Proteomic analysis of control, melanoma, and postoperative lymphatic fluid sEVs demonstrates distinct proteomic cargoes of melanoma.A, heatmap indicating sEV proteomic differences among control, melanoma, and postoperative lymphatic fluid. B, box plot with individual data points display proteins of melanoma and postoperative lymphatic fluid, compared with the control, along with expression plots from TNMplotter, indicating the direct involvement of the highlighted proteins in the melanoma metastasis. This analysis utilizes RNA-Seq data derived from 474 samples of normal tissues from noncancer patients, 103 tumor samples, and 368 metastatic cases. These findings underscore the significance of unique proteomic cargoes within the context of melanoma. sEV, small extracellular vesicle.

Fig. 7

Significance of identified proteins derived from melanoma afferent lymphatic sEVs in melanoma tumorigenesis.A, the proteomic network of all upregulated proteins found in melanoma lymphatic sEVs, when compared with controls, reveals four significant protein network clusters identified using the MCL clustering method.

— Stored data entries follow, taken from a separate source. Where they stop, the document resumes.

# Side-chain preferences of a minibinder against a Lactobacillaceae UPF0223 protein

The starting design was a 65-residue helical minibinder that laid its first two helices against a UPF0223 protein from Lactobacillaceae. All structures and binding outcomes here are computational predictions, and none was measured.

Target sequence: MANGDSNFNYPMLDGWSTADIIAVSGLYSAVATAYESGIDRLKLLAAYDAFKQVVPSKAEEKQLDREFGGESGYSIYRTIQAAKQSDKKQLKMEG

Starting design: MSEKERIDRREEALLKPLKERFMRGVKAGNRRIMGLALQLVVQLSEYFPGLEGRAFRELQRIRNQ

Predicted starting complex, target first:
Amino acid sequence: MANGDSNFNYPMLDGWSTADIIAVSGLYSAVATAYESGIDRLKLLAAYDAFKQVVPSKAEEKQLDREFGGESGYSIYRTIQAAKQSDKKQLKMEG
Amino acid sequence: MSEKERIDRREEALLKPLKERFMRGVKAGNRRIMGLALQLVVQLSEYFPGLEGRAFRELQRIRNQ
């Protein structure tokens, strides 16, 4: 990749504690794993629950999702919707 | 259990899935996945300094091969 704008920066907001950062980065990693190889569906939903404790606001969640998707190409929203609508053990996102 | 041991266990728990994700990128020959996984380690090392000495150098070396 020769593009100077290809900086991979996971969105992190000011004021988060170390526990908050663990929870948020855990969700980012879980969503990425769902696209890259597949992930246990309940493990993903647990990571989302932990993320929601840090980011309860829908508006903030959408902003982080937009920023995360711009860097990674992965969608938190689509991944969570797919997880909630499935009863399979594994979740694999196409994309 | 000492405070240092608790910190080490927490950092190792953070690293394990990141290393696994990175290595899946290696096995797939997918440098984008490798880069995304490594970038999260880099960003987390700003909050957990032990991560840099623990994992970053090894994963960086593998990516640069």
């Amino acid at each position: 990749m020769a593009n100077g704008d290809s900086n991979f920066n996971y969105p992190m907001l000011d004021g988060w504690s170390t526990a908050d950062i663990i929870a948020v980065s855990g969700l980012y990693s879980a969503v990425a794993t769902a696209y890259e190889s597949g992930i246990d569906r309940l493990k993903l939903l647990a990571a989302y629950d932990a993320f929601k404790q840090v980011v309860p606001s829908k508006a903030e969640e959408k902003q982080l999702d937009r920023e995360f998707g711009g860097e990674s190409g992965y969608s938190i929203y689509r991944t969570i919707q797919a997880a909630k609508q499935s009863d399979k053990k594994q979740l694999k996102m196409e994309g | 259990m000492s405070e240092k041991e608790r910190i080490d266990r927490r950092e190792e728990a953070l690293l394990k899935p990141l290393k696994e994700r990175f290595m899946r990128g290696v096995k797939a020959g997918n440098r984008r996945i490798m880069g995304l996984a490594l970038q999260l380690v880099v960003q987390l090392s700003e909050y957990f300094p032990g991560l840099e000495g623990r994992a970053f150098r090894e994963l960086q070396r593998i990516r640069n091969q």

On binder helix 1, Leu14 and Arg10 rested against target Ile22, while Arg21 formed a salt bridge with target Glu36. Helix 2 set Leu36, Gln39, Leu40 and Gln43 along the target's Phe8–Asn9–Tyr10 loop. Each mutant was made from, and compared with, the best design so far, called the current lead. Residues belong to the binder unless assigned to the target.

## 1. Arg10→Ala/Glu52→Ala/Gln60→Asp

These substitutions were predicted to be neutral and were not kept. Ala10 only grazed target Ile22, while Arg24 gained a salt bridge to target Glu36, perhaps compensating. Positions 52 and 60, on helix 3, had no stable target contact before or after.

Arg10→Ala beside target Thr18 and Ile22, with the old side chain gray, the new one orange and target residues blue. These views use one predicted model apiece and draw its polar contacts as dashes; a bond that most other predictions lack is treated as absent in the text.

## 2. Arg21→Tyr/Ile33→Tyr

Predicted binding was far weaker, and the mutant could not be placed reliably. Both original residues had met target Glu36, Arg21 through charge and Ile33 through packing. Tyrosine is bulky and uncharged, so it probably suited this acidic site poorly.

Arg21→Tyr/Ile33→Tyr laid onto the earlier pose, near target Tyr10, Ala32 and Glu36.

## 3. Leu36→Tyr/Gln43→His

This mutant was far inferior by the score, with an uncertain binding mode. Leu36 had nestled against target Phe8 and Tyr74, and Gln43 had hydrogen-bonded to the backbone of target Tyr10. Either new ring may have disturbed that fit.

B, a Spearman's correlation matrix of the melanoma-associated upregulated proteins shows a higher correlation in melanoma tumor data compared with the normal dataset. C, gene signature analysis using RNA-Seq data in relation to the SKCM dataset of the highlighted upregulated and downregulated proteins in lymphatic sEVs of melanoma patients. MCL Markov Cluster algorithm; sEV, small extracellular vesicle; SKCM, skin cutaneous melanoma.

Fig. 8

Primary melanoma communicates sEV signals to facilitate a premetastatic niche within the sentinel lymph node (SLN). Key melanoma-associated proteins, including CD38, LGALS9, and TNC, were analyzed in the sinuses of lymph nodes, comparing control and tumor-uninvolved SLN (−). The dot plot indicates the mean fluorescence intensity of these proteins, with each dot representing an individual field of view (FOV). sEV, small extracellular vesicle.

Fig. 9

Expression analysis and clinical significance of lymphatic sEV signals in melanoma tissues.A, the cargo of lymphatic sEVs, including CD38 and LGALS9, along with the universal sEVs marker CD9, was analyzed in the blood plasma of six melanoma patients and six healthy subjects. B, bar plots showing the relative changes in expression levels of CD9, LGALS9, and CD38 with total protein normalization. C, survival plot analysis based on the selected expression of proteins in lymph nodes affected by melanoma. sEV, small extracellular vesicle.